Venting is for girlfriends
There is something great about a few girlfriends and a glass of wine and saying all the reasons why somebody is all that is evil and wrong with the world. But for me, this is for girlfiends, not the Internet.
Writing something personal about someone who would be hurt by reading it feels mean. For me, if I can't say it to someone in person, with their family, friends, random co-workers and strangers watching, then it isn't right for my blog.
Carol Marie Ramsey
Finding balance and peace in parenting at Graceful Parenting
You went and made me think, Susan.
Too long for a comment - I wrote about it on my site.
Laurie
LaurieWrites
I've thought about this, too.
When I discovered that my recent-ex had cheated on me before we broke up (while giving me the impression there was a good chance we'd get back together, and telling me he wasn't seeing anyone else), I wrote about it. And I knew he would read it. But except for some family and friends who read my blog and have met him, I knew the vast majority of my readers would have no idea who he is (and I've never mentioned his real name online, or posted any pictures of him), so I didn't feel bad saying what I did.Personal blog:
Keep Up With Me
BlogHer blog: Life - Singles
Good point about anonymity
I rarely use anyone's name (because that makes it googlable) useless what I'm writing is positive *and* I know they're cool with it.
Liz Rizzo
I blog at Everyday Goddess.
I just wrote about a break up
On my personal site. It was actually my first time ever mentioning a relationship and even when I wrote it I was hesitent. There was a reason for why I've waited three years to even broach the subject. I got a good response in the comments and emails. Also got a good response from the person I wrote about who was completely understanding, etc. Anyway, it wasn't completely trashing the other party but from my perspective. It wasn't perfect but it was honest and I tried. I think the important thing to remember when writing about such sensitive topic is that there is another person involved so don't go all crazy with the venting. If there is nothing positive to say then hold out until later.
Heather B.
Personal Blog: No Pasa Nada
BlogHer CE: Business, Career & Personal Finance
it took me three years too, Heather.
And I absolutely agree with you that waiting can be key. If i had written about what was going on at the time, it would not have been good at all.Now that I have some perspective it's actually more useful.
Laurie
LaurieWrites
A fine line to not cross
First off Susan I just want to say how much I enjoy your writing. I'm very glad to see that you wrote such a great article on this subject.
Like you, this article hit very close to home. One being I'm a NY Times subscriber in Las Vegas of all places (ha ha) and was a little surprised at how unfeeling these women were about the damage that could possibly happen by their blogs. It's not just the spouse that's getting it all, it' the "whole" family: children, ex in-laws, close friends and all the relatives. Have they even considered that for one single minute? I would.
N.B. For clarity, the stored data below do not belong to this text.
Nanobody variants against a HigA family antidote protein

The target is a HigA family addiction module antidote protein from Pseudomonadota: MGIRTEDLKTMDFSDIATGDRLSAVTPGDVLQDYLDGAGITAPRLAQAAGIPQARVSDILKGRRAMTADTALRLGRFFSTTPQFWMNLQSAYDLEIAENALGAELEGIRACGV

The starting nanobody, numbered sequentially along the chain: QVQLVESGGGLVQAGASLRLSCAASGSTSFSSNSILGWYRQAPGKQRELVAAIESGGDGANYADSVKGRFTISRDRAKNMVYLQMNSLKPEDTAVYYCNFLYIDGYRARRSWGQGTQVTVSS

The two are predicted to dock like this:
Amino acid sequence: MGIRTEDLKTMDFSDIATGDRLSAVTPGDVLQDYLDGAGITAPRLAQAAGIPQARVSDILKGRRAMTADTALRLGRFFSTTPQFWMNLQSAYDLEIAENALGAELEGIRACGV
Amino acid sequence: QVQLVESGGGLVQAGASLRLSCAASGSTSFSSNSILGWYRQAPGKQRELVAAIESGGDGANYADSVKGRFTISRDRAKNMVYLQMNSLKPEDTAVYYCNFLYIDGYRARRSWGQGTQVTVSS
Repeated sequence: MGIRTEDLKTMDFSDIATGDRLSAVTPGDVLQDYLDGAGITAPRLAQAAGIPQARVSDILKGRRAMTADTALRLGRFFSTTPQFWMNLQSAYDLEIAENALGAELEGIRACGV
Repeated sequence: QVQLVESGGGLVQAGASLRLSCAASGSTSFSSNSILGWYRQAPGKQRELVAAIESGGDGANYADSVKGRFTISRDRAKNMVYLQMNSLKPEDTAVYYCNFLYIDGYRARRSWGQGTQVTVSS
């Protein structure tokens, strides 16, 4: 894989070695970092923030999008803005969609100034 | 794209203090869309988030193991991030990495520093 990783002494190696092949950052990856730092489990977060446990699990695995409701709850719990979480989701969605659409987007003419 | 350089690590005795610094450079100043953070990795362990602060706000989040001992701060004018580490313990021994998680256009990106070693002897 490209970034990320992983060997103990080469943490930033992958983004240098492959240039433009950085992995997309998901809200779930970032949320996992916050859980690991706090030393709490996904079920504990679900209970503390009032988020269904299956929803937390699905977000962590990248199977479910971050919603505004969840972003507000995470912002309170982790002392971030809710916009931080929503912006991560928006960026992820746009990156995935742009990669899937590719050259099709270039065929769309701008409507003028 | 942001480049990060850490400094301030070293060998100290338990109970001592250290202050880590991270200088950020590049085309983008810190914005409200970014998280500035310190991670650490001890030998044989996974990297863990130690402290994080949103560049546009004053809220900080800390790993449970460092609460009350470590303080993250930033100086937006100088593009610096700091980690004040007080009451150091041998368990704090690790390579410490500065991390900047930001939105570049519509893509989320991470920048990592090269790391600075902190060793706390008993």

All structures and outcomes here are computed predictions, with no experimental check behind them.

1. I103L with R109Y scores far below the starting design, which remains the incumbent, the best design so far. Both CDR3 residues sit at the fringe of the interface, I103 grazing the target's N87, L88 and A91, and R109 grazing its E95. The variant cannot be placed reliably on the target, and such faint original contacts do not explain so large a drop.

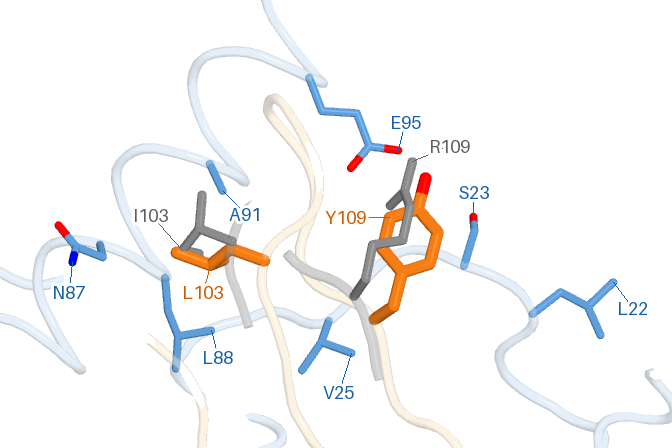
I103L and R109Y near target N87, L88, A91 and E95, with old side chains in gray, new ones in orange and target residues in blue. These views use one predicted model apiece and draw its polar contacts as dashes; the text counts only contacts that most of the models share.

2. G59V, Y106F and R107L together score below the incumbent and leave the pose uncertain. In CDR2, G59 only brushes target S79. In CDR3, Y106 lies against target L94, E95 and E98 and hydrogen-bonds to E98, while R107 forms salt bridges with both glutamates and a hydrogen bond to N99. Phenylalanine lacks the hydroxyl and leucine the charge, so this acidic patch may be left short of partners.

You really nailed in this article in my opinion; It makes a situation worse in a divorce/seperation by bloggine about it. Why even take the chance of making matters worse for yourself, let alone what could happen in a courtroom because of what you've written?
Liz Rizzo (Everyday Goddess) had a line in her comment that realy hit home:
"I also try to remained focused on writing about myself and my feelings, as opposed to writing about other people. I'm the focus of the post, you know? "I'm personally going to be going throuhg a seperation/and divorice but I write about "my" feeling and rarely. I keep a private journal for the details.
Thank you again and really fantastic writing and information.